::: Dataset extract
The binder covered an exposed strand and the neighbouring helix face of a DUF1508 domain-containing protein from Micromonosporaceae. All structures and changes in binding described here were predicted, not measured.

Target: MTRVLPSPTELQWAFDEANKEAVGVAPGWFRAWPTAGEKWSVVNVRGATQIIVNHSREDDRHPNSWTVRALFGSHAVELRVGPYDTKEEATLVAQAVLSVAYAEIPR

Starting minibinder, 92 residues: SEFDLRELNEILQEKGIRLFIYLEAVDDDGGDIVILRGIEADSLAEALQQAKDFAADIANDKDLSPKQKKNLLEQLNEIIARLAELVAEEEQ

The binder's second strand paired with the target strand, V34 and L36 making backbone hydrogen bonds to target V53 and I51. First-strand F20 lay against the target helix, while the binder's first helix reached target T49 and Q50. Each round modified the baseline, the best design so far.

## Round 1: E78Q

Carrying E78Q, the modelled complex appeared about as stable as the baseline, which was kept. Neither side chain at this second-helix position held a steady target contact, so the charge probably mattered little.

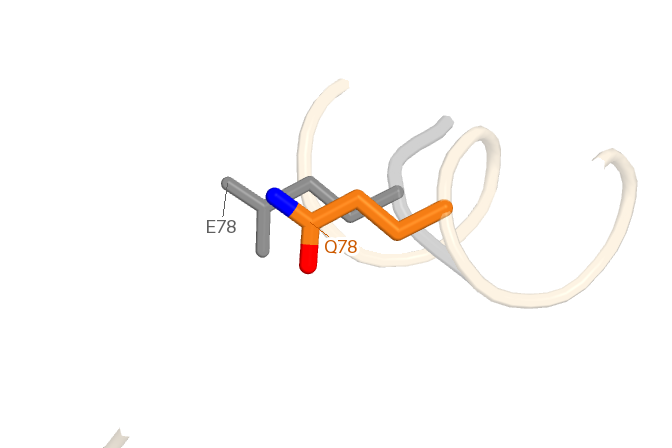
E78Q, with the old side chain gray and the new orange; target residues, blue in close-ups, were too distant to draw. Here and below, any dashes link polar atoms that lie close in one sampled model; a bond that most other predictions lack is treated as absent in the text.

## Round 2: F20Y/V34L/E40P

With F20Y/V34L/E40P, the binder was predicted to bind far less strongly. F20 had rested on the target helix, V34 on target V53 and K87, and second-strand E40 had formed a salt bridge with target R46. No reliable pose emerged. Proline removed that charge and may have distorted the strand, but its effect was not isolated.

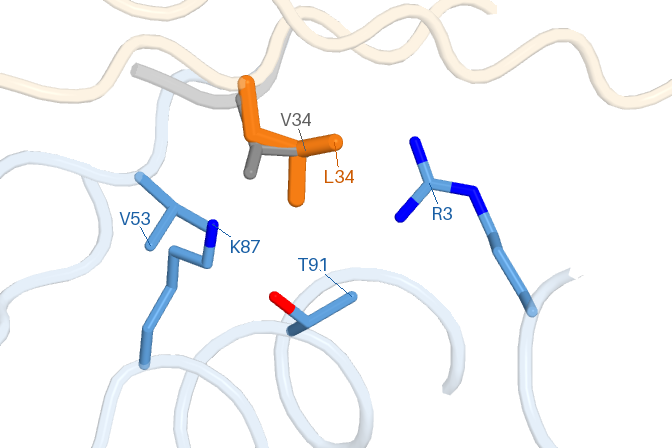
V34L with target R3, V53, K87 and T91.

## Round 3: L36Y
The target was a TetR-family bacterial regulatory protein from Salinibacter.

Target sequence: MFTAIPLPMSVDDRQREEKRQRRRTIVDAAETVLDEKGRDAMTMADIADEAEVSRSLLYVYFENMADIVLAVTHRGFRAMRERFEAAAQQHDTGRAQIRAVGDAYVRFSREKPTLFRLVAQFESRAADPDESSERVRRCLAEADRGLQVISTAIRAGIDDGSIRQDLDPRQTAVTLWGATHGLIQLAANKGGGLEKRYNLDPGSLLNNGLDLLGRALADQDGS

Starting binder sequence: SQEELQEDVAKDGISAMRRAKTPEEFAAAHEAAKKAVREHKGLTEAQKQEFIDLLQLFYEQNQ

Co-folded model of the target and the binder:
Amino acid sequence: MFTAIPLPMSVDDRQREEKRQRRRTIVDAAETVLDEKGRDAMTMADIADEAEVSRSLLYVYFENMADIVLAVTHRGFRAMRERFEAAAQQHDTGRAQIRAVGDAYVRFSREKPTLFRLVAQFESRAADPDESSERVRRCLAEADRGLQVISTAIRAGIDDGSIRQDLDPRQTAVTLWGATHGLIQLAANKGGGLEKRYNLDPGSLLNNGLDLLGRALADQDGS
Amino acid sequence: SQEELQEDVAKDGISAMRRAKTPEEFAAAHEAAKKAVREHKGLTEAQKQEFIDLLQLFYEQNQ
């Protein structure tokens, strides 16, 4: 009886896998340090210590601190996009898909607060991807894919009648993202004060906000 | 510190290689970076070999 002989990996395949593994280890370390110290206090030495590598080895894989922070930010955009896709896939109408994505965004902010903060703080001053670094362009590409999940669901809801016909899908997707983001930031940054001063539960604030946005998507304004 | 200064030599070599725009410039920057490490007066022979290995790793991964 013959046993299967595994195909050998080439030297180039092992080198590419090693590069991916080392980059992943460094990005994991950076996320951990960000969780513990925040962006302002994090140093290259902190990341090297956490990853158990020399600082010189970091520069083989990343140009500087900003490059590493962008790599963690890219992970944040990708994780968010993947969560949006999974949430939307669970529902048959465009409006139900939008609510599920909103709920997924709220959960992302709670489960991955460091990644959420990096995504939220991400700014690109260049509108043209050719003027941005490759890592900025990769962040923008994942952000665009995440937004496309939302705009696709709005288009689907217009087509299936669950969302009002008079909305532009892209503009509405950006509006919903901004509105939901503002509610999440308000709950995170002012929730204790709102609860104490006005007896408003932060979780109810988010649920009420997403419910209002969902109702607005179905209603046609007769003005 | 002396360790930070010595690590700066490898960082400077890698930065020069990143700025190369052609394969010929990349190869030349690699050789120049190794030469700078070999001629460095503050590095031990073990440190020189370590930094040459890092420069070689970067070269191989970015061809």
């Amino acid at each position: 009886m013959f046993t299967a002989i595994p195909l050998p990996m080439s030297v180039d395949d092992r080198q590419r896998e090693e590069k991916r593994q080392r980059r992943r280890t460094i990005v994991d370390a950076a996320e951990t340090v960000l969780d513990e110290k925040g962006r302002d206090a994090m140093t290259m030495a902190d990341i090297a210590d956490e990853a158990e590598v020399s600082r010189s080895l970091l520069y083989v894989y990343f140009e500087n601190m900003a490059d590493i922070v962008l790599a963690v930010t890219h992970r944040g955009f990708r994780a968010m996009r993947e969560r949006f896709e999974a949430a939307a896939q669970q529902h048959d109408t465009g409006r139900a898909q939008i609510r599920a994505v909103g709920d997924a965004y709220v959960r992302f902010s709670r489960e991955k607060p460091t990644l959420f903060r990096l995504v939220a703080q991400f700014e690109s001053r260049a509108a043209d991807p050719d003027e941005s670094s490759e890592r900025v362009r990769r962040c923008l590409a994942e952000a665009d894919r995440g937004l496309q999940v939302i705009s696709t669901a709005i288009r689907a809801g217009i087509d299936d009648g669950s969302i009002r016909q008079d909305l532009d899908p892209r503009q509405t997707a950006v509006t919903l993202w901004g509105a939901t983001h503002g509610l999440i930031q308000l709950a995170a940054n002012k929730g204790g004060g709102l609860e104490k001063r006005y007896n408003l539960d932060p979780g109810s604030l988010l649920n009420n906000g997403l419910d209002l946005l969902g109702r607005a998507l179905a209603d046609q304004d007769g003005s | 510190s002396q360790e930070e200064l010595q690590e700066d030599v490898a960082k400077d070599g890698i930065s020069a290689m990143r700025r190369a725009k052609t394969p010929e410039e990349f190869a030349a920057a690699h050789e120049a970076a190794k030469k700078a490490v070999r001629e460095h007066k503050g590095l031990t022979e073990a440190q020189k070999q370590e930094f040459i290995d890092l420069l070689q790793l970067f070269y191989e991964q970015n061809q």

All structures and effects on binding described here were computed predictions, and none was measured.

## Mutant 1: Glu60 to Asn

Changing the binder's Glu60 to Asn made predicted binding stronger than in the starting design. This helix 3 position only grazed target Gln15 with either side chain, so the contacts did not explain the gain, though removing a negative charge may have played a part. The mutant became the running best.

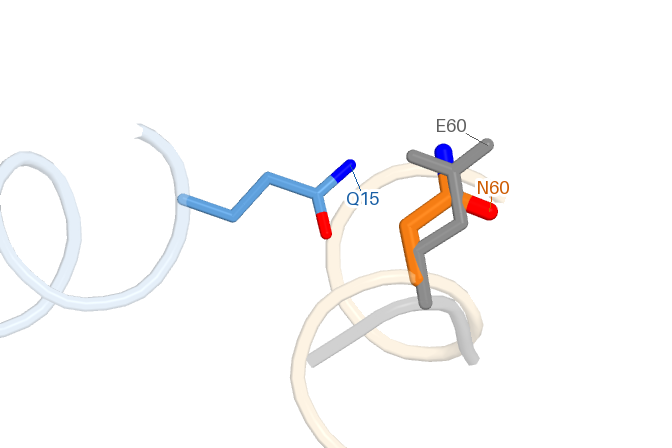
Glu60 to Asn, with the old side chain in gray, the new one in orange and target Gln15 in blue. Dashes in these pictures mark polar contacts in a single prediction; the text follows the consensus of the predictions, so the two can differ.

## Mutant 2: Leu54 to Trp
::::::
● About this task
Your task is to count the lines of the records that contain "measured". Answer with only that number.

● Written answer
2